Prof. Catherine Odora Hoppers, DST/NRF South African Research Chair in Development Education (among many things), gave an excellent speech with provoking statements (or: calling a spade a spade). She noted that going into SET means entering an arena of bad practice and intolerance; to fix that, one first has to understand how bad culture reproduces itself. The problem is not the access, she said, but the terms and conditions. In addition, and as several other speakers already had alluded to as well, she noted that one has to deal with the ghosts of the past. She put this in a wider context of the history of science with the value system it propagates (Francis Bacon, my one-line summary of the lengthy quote: science as a means to conquer nature so that man can master and control it), and the ethics of SET: SET outcomes have, and have had, some dark results, where she used the examples of the atom bomb, gas chambers, how SET was abused by the white male belittling the native and that it has been used against the majority of people in South Africa, and climate change. She sees the need for a “broader SET”, meaning ethical, and, (in my shorthand notation) with social responsibility and sustainability as essential components. She is putting this into practice by stimulating transdisciplinary research at her research group, and, at least and as a first step: people from different disciplines must to be able to talk to each other and understand each other.

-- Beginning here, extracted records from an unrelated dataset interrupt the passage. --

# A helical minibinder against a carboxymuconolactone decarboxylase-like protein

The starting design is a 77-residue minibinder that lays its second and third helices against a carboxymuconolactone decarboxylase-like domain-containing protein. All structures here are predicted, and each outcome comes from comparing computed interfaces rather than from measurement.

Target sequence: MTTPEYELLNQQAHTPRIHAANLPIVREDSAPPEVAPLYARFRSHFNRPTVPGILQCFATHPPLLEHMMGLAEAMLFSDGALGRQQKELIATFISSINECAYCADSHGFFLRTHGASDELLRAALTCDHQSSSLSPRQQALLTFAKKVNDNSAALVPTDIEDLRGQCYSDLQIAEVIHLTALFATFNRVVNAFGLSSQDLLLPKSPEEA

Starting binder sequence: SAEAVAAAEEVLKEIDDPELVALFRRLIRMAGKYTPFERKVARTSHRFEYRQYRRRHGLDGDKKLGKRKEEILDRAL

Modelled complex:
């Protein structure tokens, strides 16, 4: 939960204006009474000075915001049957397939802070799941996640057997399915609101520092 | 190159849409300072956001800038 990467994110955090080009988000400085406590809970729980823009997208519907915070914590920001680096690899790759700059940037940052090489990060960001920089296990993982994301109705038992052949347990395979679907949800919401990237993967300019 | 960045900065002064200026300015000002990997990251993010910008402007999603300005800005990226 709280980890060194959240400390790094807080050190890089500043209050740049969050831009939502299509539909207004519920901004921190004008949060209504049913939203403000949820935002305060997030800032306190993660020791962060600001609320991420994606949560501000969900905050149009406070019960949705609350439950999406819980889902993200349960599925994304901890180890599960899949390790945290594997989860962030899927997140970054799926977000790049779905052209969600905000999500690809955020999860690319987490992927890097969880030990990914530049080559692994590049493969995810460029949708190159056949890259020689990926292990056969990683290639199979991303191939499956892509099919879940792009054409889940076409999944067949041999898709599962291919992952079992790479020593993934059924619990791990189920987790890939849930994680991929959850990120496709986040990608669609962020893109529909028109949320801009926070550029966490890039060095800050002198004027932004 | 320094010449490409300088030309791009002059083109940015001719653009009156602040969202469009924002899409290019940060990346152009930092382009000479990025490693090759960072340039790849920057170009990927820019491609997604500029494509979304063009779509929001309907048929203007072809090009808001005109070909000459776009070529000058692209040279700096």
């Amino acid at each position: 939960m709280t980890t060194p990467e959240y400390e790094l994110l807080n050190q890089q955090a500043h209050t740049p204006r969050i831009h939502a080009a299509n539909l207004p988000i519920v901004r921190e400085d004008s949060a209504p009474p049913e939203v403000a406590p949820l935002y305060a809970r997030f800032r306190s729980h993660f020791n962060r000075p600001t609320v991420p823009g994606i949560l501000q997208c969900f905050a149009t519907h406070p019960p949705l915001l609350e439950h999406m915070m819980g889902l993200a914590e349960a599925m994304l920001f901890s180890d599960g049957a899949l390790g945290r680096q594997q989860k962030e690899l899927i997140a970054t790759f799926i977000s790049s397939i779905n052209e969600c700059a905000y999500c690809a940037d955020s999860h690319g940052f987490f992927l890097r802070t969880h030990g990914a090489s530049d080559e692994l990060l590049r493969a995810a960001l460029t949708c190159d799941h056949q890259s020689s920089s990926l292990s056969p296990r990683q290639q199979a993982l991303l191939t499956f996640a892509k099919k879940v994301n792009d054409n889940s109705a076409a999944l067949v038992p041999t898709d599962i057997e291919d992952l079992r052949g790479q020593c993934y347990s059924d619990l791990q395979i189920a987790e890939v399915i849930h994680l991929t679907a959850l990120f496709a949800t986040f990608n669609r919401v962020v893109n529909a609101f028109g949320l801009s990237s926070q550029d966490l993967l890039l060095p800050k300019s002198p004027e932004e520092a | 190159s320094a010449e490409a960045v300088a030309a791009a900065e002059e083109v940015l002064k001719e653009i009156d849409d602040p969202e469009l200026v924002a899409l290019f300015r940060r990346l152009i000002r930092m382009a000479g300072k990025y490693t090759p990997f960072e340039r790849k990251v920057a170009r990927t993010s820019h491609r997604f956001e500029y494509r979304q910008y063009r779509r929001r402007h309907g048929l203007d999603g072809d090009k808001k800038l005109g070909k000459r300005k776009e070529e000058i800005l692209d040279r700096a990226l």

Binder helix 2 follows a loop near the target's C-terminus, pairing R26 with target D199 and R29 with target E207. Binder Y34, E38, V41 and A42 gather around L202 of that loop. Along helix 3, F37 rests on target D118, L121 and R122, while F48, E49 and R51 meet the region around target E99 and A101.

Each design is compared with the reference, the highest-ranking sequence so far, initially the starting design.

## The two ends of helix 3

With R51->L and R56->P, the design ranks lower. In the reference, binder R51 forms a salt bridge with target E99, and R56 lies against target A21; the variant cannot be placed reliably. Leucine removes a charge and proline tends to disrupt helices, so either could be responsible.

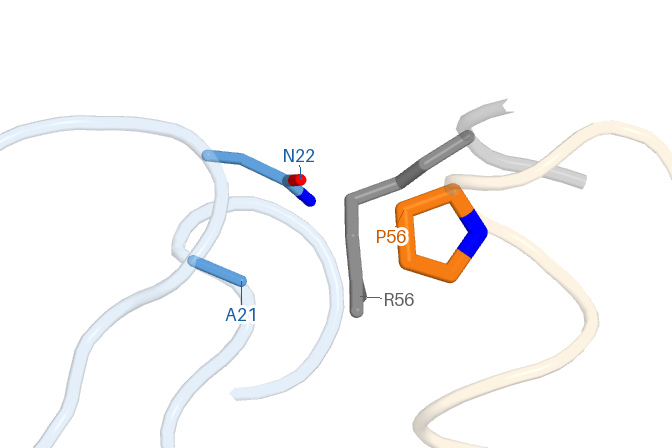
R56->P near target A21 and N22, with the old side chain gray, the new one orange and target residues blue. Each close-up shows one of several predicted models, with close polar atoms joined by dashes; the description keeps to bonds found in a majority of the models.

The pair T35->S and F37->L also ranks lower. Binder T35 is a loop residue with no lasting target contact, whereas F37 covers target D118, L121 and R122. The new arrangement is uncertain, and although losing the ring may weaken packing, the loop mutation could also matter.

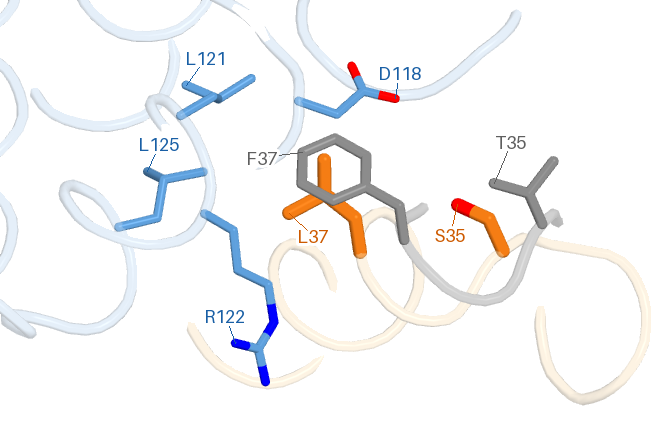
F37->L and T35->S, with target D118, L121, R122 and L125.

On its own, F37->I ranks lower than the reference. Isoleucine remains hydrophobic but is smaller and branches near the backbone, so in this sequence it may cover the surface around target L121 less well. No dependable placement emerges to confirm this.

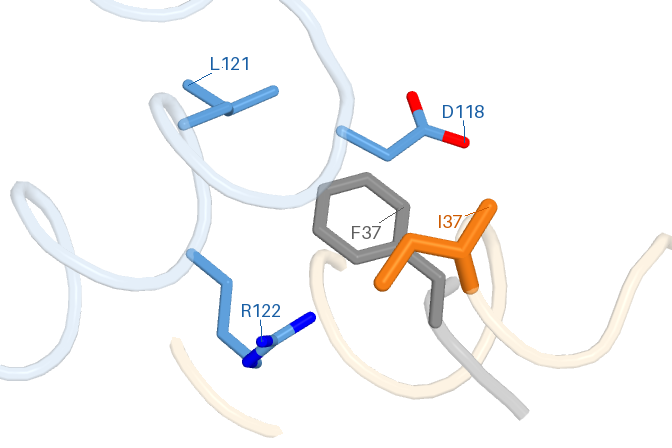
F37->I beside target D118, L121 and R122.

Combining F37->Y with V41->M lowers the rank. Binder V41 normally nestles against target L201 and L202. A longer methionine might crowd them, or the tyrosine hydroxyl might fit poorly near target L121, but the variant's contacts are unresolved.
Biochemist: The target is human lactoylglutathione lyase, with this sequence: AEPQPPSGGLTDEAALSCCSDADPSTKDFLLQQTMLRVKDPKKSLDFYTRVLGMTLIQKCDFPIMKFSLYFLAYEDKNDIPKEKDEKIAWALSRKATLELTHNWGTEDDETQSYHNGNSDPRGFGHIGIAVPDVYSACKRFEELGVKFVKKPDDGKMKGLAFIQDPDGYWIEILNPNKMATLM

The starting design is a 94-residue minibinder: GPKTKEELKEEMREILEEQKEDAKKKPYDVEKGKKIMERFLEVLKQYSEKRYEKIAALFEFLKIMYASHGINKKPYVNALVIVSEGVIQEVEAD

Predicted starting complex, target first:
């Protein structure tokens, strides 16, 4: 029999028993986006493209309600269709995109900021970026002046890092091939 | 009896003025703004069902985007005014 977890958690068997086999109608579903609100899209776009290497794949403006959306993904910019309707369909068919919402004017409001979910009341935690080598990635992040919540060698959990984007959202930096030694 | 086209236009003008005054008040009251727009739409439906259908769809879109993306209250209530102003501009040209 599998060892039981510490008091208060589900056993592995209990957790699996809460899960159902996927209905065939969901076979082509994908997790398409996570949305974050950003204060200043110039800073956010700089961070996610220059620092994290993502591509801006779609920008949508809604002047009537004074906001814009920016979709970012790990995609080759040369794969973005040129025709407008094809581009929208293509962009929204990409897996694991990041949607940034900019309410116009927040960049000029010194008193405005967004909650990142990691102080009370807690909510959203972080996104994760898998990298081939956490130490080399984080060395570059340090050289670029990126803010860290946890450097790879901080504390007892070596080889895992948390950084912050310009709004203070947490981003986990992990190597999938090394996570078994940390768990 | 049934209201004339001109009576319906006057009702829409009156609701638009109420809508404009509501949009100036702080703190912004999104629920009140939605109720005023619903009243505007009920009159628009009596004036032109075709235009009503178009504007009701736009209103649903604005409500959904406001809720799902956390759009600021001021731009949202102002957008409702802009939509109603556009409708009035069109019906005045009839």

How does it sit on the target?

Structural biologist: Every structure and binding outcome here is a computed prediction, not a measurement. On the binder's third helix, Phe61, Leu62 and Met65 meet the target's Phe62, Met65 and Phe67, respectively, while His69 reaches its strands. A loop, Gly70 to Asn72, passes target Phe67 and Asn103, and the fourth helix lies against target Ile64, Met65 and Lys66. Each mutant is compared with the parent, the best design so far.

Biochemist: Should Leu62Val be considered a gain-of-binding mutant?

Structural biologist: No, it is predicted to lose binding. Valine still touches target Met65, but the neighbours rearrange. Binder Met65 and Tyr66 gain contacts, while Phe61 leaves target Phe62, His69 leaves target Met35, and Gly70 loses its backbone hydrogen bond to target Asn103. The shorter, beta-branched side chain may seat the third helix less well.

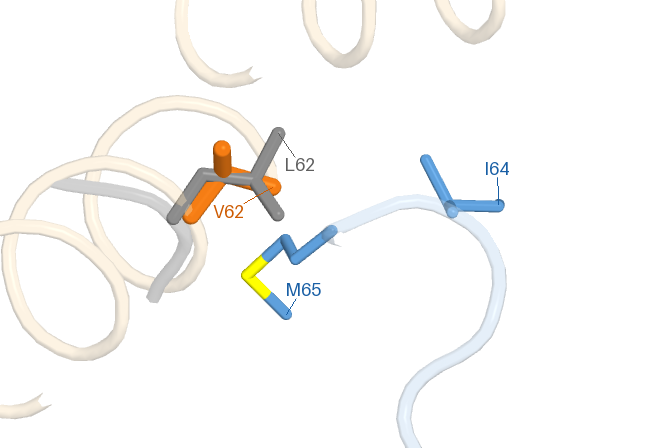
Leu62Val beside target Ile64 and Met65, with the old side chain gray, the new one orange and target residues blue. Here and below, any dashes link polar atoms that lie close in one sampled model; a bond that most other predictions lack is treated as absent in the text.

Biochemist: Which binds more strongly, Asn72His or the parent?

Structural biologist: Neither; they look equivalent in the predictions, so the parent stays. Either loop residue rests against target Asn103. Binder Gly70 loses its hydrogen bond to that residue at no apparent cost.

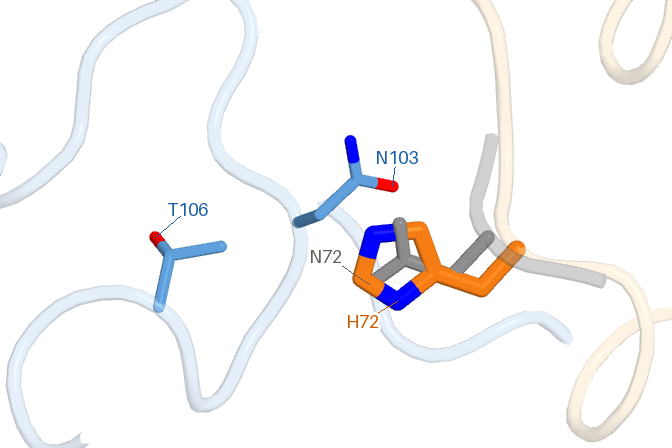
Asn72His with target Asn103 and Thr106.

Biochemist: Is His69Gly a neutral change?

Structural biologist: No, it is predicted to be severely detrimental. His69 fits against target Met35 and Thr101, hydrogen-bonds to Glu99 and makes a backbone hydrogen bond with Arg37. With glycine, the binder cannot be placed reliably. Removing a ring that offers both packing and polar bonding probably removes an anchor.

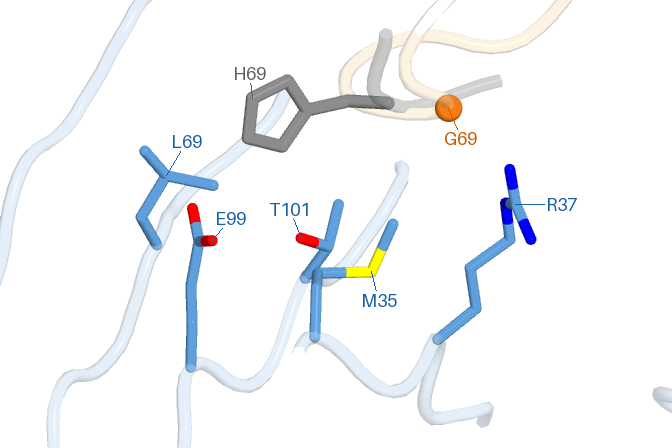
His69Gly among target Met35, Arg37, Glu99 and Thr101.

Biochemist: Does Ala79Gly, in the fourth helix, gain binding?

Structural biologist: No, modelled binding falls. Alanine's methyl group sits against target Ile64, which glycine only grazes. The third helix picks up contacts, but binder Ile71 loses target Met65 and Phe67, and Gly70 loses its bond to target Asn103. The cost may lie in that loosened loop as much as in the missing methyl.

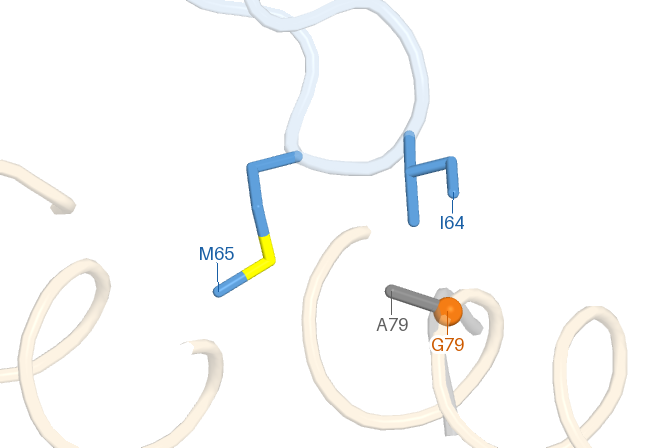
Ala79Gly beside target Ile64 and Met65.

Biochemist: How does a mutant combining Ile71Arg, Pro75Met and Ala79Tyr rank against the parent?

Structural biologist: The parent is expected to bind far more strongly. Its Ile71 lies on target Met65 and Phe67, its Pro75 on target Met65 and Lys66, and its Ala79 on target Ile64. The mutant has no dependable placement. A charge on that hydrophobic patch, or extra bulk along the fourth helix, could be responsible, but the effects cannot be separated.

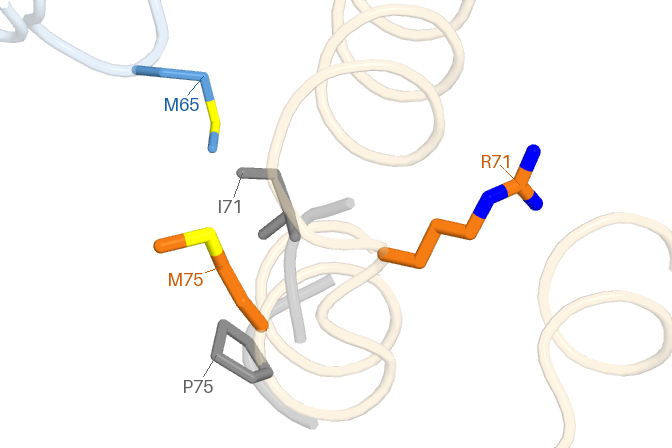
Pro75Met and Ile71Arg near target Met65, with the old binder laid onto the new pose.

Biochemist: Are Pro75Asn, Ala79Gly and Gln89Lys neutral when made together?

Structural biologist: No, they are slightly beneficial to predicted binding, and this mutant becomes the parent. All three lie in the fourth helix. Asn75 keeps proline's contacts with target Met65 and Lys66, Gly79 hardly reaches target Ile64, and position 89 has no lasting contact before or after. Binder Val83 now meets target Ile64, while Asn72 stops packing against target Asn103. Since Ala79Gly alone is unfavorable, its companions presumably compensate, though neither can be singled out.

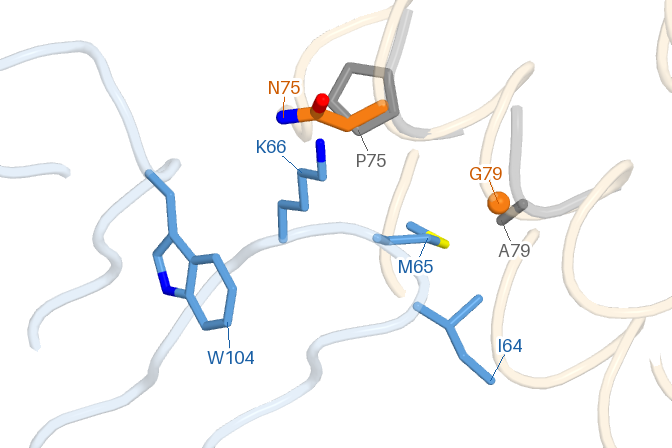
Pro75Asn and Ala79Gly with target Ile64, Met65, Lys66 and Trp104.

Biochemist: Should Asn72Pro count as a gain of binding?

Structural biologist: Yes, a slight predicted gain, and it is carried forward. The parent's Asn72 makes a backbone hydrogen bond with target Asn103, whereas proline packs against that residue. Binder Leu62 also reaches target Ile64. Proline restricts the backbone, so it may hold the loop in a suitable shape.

To me, as an outsider, it was very interesting to hear what the current state of affairs is regarding women in SET in South Africa. While there were complaints, there we also suggestions for solutions, and it was clear from the data available that some improvements have been made over the years, albeit only in certain pockets. More people registered for the symposium than places available, and with some 120 attendees from academia and industry at all stages of the respective career paths, it was a stimulating mix of input that I hope will further improve the situation on the ground.

References

[1] Jan Petter Myklebust. THE NETHERLANDS: Too few women are professors. University World News, 17 January 2010, Issue: 107.

[2] Marinel Gerritsen, Thea Verdonk, and Akke Visser. Monitor Women Professors 2009. SoFoKleS, September 2009.

[3] Helen Hague. 9.2% of professors are women. Times Higher Education, May 28, 1999.

[4] Victoria Shannon. Equal rights for women? Surveys says: yes, but…. New York Times/International Herald Tribune—The female factor, June 30, 2010.

[5] Marcia Barinaga. Overview: Surprises Across the Cultural Divide. Compiled in: Comparisons across cultures. Women in science 1994. Science, 11 March 1994 263: 1467-1496 [DOI: 10.1126/science.8128232]

[6] Beverley A. Carlson. Mujeres en la estadística: la profesión habla. Red de Reestructuración y Competitividad, CEPAL – SERIE Desarrollo productivo, nr 89. Santiago de Chile, Noviembre 2000.

[7] Gloria Bonder. Mujer y Educación en América Latina: hacia la igualdad de oportunidades. Revista Iberoamericana de Educación, Número 6: Género y Educación, Septiembre – Diciembre 1994.

[8] Katrin Benhold. Risk and Opportunity for Women in 21st Century. New York Times International Herald Tribune—The female factor, March 5, 2010.

[9] Anon. Facing the facts: Women’s participation in Science, Engineering and Technology. National Advisory Council on Innovation, August 2009.